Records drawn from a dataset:
..............................
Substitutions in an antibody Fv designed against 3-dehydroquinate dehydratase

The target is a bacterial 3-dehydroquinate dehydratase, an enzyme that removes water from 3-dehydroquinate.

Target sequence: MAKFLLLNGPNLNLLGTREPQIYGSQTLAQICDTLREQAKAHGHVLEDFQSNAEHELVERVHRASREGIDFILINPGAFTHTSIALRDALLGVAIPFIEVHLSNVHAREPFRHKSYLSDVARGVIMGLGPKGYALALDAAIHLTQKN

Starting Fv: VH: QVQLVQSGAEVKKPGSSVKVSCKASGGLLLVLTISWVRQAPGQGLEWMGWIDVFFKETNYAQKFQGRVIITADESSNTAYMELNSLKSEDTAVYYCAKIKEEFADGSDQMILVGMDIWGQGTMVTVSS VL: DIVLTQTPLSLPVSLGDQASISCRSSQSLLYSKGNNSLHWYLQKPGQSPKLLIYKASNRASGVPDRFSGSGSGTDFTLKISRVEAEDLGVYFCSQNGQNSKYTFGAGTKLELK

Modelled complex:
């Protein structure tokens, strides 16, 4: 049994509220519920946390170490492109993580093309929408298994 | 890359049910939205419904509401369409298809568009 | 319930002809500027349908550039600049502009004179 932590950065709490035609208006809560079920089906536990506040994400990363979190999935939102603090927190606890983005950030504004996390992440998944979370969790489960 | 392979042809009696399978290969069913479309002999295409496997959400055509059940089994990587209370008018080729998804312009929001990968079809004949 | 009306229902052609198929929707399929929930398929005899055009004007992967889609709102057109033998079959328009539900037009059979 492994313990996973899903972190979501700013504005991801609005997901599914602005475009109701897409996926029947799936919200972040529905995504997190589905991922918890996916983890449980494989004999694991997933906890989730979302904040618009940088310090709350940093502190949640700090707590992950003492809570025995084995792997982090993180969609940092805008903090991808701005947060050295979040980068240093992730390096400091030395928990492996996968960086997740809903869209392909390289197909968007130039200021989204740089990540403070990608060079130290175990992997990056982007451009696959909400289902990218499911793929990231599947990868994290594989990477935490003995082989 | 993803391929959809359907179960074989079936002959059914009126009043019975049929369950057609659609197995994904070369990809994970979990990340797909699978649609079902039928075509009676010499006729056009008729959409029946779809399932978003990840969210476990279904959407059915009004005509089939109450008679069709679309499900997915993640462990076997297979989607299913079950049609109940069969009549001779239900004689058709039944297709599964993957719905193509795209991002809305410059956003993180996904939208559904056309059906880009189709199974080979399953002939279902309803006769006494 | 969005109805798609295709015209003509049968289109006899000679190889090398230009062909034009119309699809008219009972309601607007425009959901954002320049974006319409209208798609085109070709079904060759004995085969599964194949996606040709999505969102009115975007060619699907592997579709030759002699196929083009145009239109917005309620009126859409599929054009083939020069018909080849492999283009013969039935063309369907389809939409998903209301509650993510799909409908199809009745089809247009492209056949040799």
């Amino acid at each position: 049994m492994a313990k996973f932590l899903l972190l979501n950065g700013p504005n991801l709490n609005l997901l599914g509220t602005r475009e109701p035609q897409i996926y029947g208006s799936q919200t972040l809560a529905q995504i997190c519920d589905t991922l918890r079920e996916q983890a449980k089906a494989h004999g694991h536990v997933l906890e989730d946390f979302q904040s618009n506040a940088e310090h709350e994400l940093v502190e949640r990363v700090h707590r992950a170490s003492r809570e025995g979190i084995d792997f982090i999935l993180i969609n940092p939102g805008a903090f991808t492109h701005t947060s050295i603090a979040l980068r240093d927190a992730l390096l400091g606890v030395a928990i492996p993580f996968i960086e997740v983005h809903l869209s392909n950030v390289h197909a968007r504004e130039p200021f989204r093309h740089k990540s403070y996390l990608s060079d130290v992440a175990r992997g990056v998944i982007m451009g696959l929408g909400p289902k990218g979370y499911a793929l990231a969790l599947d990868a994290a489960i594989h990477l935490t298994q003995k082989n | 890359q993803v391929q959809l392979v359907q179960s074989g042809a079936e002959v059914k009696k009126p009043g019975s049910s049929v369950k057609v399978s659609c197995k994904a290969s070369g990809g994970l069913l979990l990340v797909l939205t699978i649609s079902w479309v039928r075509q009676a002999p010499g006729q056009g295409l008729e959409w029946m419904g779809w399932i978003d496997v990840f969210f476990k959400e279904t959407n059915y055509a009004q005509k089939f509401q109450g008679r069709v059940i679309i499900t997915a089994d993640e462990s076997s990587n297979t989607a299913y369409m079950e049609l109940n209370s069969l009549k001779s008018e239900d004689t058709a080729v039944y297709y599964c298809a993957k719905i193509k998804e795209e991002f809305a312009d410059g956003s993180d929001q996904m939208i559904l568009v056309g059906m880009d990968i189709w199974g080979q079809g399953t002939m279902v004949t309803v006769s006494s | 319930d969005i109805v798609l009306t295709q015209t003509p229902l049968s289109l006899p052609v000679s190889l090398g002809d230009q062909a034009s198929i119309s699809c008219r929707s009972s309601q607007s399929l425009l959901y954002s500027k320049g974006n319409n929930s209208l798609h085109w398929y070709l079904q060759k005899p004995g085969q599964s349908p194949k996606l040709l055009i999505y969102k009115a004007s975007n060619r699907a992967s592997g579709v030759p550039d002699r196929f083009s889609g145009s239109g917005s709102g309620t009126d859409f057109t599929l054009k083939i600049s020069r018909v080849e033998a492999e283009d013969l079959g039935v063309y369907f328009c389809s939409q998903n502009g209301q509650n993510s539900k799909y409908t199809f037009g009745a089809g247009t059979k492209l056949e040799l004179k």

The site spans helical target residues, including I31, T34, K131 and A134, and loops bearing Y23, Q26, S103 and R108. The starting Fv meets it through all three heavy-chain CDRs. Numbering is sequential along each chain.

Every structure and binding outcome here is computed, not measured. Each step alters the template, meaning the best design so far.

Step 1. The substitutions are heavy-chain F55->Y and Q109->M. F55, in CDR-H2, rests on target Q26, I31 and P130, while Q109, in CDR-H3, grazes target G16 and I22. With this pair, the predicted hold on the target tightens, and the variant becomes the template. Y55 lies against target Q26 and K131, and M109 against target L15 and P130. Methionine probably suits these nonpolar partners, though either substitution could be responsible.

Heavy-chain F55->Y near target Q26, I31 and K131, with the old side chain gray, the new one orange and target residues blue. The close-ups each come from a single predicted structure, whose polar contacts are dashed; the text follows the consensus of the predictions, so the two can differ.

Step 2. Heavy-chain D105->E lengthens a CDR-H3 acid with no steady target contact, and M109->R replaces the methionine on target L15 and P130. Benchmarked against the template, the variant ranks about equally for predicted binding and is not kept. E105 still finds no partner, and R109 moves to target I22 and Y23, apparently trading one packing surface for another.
..............................
All of the records are to be reproduced exactly as they were given.

■ Result for this task ■
Substitutions in an antibody Fv designed against 3-dehydroquinate dehydratase

The target is a bacterial 3-dehydroquinate dehydratase, an enzyme that removes water from 3-dehydroquinate.

Target sequence: MAKFLLLNGPNLNLLGTREPQIYGSQTLAQICDTLREQAKAHGHVLEDFQSNAEHELVERVHRASREGIDFILINPGAFTHTSIALRDALLGVAIPFIEVHLSNVHAREPFRHKSYLSDVARGVIMGLGPKGYALALDAAIHLTQKN

Starting Fv: VH: QVQLVQSGAEVKKPGSSVKVSCKASGGLLLVLTISWVRQAPGQGLEWMGWIDVFFKETNYAQKFQGRVIITADESSNTAYMELNSLKSEDTAVYYCAKIKEEFADGSDQMILVGMDIWGQGTMVTVSS VL: DIVLTQTPLSLPVSLGDQASISCRSSQSLLYSKGNNSLHWYLQKPGQSPKLLIYKASNRASGVPDRFSGSGSGTDFTLKISRVEAEDLGVYFCSQNGQNSKYTFGAGTKLELK

Modelled complex:
């Protein structure tokens, strides 16, 4: 049994509220519920946390170490492109993580093309929408298994 | 890359049910939205419904509401369409298809568009 | 319930002809500027349908550039600049502009004179 932590950065709490035609208006809560079920089906536990506040994400990363979190999935939102603090927190606890983005950030504004996390992440998944979370969790489960 | 392979042809009696399978290969069913479309002999295409496997959400055509059940089994990587209370008018080729998804312009929001990968079809004949 | 009306229902052609198929929707399929929930398929005899055009004007992967889609709102057109033998079959328009539900037009059979 492994313990996973899903972190979501700013504005991801609005997901599914602005475009109701897409996926029947799936919200972040529905995504997190589905991922918890996916983890449980494989004999694991997933906890989730979302904040618009940088310090709350940093502190949640700090707590992950003492809570025995084995792997982090993180969609940092805008903090991808701005947060050295979040980068240093992730390096400091030395928990492996996968960086997740809903869209392909390289197909968007130039200021989204740089990540403070990608060079130290175990992997990056982007451009696959909400289902990218499911793929990231599947990868994290594989990477935490003995082989 | 993803391929959809359907179960074989079936002959059914009126009043019975049929369950057609659609197995994904070369990809994970979990990340797909699978649609079902039928075509009676010499006729056009008729959409029946779809399932978003990840969210476990279904959407059915009004005509089939109450008679069709679309499900997915993640462990076997297979989607299913079950049609109940069969009549001779239900004689058709039944297709599964993957719905193509795209991002809305410059956003993180996904939208559904056309059906880009189709199974080979399953002939279902309803006769006494 | 969005109805798609295709015209003509049968289109006899000679190889090398230009062909034009119309699809008219009972309601607007425009959901954002320049974006319409209208798609085109070709079904060759004995085969599964194949996606040709999505969102009115975007060619699907592997579709030759002699196929083009145009239109917005309620009126859409599929054009083939020069018909080849492999283009013969039935063309369907389809939409998903209301509650993510799909409908199809009745089809247009492209056949040799």
């Amino acid at each position: 049994m492994a313990k996973f932590l899903l972190l979501n950065g700013p504005n991801l709490n609005l997901l599914g509220t602005r475009e109701p035609q897409i996926y029947g208006s799936q919200t972040l809560a529905q995504i997190c519920d589905t991922l918890r079920e996916q983890a449980k089906a494989h004999g694991h536990v997933l906890e989730d946390f979302q904040s618009n506040a940088e310090h709350e994400l940093v502190e949640r990363v700090h707590r992950a170490s003492r809570e025995g979190i084995d792997f982090i999935l993180i969609n940092p939102g805008a903090f991808t492109h701005t947060s050295i603090a979040l980068r240093d927190a992730l390096l400091g606890v030395a928990i492996p993580f996968i960086e997740v983005h809903l869209s392909n950030v390289h197909a968007r504004e130039p200021f989204r093309h740089k990540s403070y996390l990608s060079d130290v992440a175990r992997g990056v998944i982007m451009g696959l929408g909400p289902k990218g979370y499911a793929l990231a969790l599947d990868a994290a489960i594989h990477l935490t298994q003995k082989n | 890359q993803v391929q959809l392979v359907q179960s074989g042809a079936e002959v059914k009696k009126p009043g019975s049910s049929v369950k057609v399978s659609c197995k994904a290969s070369g990809g994970l069913l979990l990340v797909l939205t699978i649609s079902w479309v039928r075509q009676a002999p010499g006729q056009g295409l008729e959409w029946m419904g779809w399932i978003d496997v990840f969210f476990k959400e279904t959407n059915y055509a009004q005509k089939f509401q109450g008679r069709v059940i679309i499900t997915a089994d993640e462990s076997s990587n297979t989607a299913y369409m079950e049609l109940n209370s069969l009549k001779s008018e239900d004689t058709a080729v039944y297709y599964c298809a993957k719905i193509k998804e795209e991002f809305a312009d410059g956003s993180d929001q996904m939208i559904l568009v056309g059906m880009d990968i189709w199974g080979q079809g399953t002939m279902v004949t309803v006769s006494s | 319930d969005i109805v798609l009306t295709q015209t003509p229902l049968s289109l006899p052609v000679s190889l090398g002809d230009q062909a034009s198929i119309s699809c008219r929707s009972s309601q607007s399929l425009l959901y954002s500027k320049g974006n319409n929930s209208l798609h085109w398929y070709l079904q060759k005899p004995g085969q599964s349908p194949k996606l040709l055009i999505y969102k009115a004007s975007n060619r699907a992967s592997g579709v030759p550039d002699r196929f083009s889609g145009s239109g917005s709102g309620t009126d859409f057109t599929l054009k083939i600049s020069r018909v080849e033998a492999e283009d013969l079959g039935v063309y369907f328009c389809s939409q998903n502009g209301q509650n993510s539900k799909y409908t199809f037009g009745a089809g247009t059979k492209l056949e040799l004179k």

The site spans helical target residues, including I31, T34, K131 and A134, and loops bearing Y23, Q26, S103 and R108. The starting Fv meets it through all three heavy-chain CDRs. Numbering is sequential along each chain.

Every structure and binding outcome here is computed, not measured. Each step alters the template, meaning the best design so far.

Step 1. The substitutions are heavy-chain F55->Y and Q109->M. F55, in CDR-H2, rests on target Q26, I31 and P130, while Q109, in CDR-H3, grazes target G16 and I22. With this pair, the predicted hold on the target tightens, and the variant becomes the template. Y55 lies against target Q26 and K131, and M109 against target L15 and P130. Methionine probably suits these nonpolar partners, though either substitution could be responsible.

Heavy-chain F55->Y near target Q26, I31 and K131, with the old side chain gray, the new one orange and target residues blue. The close-ups each come from a single predicted structure, whose polar contacts are dashed; the text follows the consensus of the predictions, so the two can differ.

Step 2. Heavy-chain D105->E lengthens a CDR-H3 acid with no steady target contact, and M109->R replaces the methionine on target L15 and P130. Benchmarked against the template, the variant ranks about equally for predicted binding and is not kept. E105 still finds no partner, and R109 moves to target I22 and Y23, apparently trading one packing surface for another.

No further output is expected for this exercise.